» Directions for this task
Give back exactly the lines from the one that includes "Heavy-chain T57N beside" to the last line below, both included, and no further lines.
►
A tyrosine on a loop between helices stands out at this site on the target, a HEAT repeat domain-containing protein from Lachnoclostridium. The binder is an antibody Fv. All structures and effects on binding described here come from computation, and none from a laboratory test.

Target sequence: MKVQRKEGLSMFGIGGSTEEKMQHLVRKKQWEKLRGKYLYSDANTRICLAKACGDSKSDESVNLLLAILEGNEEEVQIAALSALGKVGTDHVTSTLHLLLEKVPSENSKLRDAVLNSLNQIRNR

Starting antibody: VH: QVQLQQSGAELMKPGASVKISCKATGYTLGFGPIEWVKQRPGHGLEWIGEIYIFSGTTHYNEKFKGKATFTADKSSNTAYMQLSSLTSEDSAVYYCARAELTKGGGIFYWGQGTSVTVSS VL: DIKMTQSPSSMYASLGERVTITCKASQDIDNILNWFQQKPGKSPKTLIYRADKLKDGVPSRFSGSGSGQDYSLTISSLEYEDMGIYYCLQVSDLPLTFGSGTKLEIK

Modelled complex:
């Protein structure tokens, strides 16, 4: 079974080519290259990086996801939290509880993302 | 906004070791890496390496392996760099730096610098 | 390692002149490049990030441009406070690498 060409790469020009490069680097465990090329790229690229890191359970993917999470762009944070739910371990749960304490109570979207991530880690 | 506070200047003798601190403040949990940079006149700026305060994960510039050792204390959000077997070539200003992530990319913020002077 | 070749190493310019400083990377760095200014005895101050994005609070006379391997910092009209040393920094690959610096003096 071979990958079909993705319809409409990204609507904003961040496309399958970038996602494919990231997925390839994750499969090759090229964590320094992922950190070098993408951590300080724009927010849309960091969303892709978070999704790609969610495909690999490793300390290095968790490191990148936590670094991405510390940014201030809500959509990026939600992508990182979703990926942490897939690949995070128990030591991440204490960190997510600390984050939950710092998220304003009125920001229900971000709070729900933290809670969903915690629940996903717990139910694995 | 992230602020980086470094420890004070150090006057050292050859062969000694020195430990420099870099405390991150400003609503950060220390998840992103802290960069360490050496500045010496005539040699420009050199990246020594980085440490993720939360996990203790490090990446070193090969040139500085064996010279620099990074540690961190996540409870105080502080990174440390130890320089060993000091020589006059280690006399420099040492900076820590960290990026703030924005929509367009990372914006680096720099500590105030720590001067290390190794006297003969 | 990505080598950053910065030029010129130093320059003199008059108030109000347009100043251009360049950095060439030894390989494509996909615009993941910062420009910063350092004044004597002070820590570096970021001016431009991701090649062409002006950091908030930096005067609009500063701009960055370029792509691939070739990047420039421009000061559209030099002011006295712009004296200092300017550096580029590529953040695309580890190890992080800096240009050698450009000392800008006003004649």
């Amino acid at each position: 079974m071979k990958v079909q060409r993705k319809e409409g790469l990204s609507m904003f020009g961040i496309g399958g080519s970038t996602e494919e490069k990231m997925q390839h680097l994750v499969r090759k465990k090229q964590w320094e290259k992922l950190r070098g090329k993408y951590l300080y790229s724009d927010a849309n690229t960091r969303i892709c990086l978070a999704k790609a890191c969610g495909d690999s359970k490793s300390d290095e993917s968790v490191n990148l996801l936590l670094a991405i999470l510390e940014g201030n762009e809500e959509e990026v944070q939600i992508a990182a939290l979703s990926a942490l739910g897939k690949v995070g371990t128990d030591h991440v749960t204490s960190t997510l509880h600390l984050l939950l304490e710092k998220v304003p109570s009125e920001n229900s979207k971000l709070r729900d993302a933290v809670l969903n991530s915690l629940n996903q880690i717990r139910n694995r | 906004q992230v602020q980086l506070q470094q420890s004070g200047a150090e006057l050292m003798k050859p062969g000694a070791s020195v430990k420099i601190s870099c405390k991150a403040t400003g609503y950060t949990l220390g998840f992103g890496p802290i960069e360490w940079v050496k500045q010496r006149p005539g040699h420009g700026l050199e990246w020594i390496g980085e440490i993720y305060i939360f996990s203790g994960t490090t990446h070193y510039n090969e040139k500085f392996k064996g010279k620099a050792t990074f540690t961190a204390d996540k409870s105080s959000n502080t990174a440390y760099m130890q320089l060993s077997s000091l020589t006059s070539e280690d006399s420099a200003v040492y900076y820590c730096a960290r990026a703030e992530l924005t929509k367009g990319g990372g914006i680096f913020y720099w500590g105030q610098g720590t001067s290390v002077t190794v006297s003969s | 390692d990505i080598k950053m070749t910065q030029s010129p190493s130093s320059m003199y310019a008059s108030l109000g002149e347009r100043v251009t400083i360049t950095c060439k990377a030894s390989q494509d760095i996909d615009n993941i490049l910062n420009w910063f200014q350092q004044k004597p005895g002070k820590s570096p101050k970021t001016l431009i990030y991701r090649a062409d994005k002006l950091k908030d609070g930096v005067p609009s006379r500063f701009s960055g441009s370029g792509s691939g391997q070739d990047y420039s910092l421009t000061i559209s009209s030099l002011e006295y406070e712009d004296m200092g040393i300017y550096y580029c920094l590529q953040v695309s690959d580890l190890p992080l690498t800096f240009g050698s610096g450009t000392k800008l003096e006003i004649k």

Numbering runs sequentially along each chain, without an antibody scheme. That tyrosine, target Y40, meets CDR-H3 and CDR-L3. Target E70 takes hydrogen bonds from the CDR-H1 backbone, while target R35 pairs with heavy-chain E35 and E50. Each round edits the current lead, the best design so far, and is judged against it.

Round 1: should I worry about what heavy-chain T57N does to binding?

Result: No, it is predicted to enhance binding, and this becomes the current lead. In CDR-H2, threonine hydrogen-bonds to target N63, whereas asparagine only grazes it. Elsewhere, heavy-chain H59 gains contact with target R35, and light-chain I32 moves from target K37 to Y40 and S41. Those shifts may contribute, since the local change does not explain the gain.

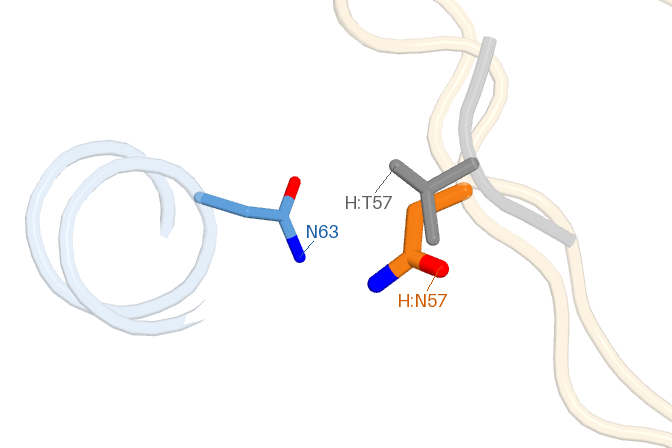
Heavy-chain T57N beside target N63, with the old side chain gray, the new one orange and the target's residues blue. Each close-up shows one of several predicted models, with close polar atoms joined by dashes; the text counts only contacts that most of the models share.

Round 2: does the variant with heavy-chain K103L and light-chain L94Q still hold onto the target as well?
◄
» Completed task
Heavy-chain T57N beside target N63, with the old side chain gray, the new one orange and the target's residues blue. Each close-up shows one of several predicted models, with close polar atoms joined by dashes; the text counts only contacts that most of the models share.

Round 2: does the variant with heavy-chain K103L and light-chain L94Q still hold onto the target as well?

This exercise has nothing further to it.